_YOUR ASSIGNMENT_.
Go through the records below and show every line with the string "predicted".

Extracted records
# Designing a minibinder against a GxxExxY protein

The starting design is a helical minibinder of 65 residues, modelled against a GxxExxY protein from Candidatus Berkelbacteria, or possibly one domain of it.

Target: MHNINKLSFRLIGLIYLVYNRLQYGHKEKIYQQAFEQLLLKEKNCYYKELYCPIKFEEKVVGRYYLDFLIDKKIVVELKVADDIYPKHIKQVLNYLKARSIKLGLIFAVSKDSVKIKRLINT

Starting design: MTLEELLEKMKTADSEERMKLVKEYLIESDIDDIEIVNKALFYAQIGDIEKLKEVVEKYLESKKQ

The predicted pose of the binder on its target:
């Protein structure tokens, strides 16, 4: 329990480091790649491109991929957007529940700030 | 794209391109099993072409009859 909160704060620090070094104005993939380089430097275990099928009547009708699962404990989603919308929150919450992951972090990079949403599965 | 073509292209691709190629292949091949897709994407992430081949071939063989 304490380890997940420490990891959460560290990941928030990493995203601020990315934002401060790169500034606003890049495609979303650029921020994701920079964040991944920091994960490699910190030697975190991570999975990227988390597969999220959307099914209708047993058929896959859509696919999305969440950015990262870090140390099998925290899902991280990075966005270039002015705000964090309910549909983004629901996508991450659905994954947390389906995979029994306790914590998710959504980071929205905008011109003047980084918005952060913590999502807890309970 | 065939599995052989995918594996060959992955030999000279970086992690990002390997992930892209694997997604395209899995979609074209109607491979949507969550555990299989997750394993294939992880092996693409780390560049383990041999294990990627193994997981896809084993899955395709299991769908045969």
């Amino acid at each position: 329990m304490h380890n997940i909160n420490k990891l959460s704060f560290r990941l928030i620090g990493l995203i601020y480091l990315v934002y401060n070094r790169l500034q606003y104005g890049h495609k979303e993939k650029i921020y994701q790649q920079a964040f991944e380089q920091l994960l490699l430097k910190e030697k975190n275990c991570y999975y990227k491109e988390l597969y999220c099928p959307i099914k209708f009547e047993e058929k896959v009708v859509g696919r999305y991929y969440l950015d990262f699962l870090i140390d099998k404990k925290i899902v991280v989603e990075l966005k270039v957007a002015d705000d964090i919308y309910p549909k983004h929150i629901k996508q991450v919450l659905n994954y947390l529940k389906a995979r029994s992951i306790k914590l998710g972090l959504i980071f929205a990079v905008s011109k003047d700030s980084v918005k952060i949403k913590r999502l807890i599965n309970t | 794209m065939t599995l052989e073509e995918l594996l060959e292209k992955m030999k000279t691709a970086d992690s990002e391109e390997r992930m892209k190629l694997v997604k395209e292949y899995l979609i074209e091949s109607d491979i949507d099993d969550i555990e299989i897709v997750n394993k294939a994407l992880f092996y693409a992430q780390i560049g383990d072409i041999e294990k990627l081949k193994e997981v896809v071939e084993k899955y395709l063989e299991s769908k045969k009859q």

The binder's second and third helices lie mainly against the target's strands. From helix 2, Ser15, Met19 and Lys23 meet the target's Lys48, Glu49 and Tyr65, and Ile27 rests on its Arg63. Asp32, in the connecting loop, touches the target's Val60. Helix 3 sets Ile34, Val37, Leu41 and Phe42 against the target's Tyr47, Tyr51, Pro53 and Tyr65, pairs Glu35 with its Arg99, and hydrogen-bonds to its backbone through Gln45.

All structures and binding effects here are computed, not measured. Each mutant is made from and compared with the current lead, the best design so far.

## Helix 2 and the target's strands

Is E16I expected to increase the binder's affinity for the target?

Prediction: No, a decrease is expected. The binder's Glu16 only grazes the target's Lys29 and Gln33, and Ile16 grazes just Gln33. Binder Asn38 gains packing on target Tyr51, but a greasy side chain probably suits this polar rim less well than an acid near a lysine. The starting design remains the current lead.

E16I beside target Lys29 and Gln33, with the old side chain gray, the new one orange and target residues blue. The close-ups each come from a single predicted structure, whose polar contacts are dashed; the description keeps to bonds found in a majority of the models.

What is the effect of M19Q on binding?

_YOUR SOLUTION_.
The predicted pose of the binder on its target:
E16I beside target Lys29 and Gln33, with the old side chain gray, the new one orange and target residues blue. The close-ups each come from a single predicted structure, whose polar contacts are dashed; the description keeps to bonds found in a majority of the models.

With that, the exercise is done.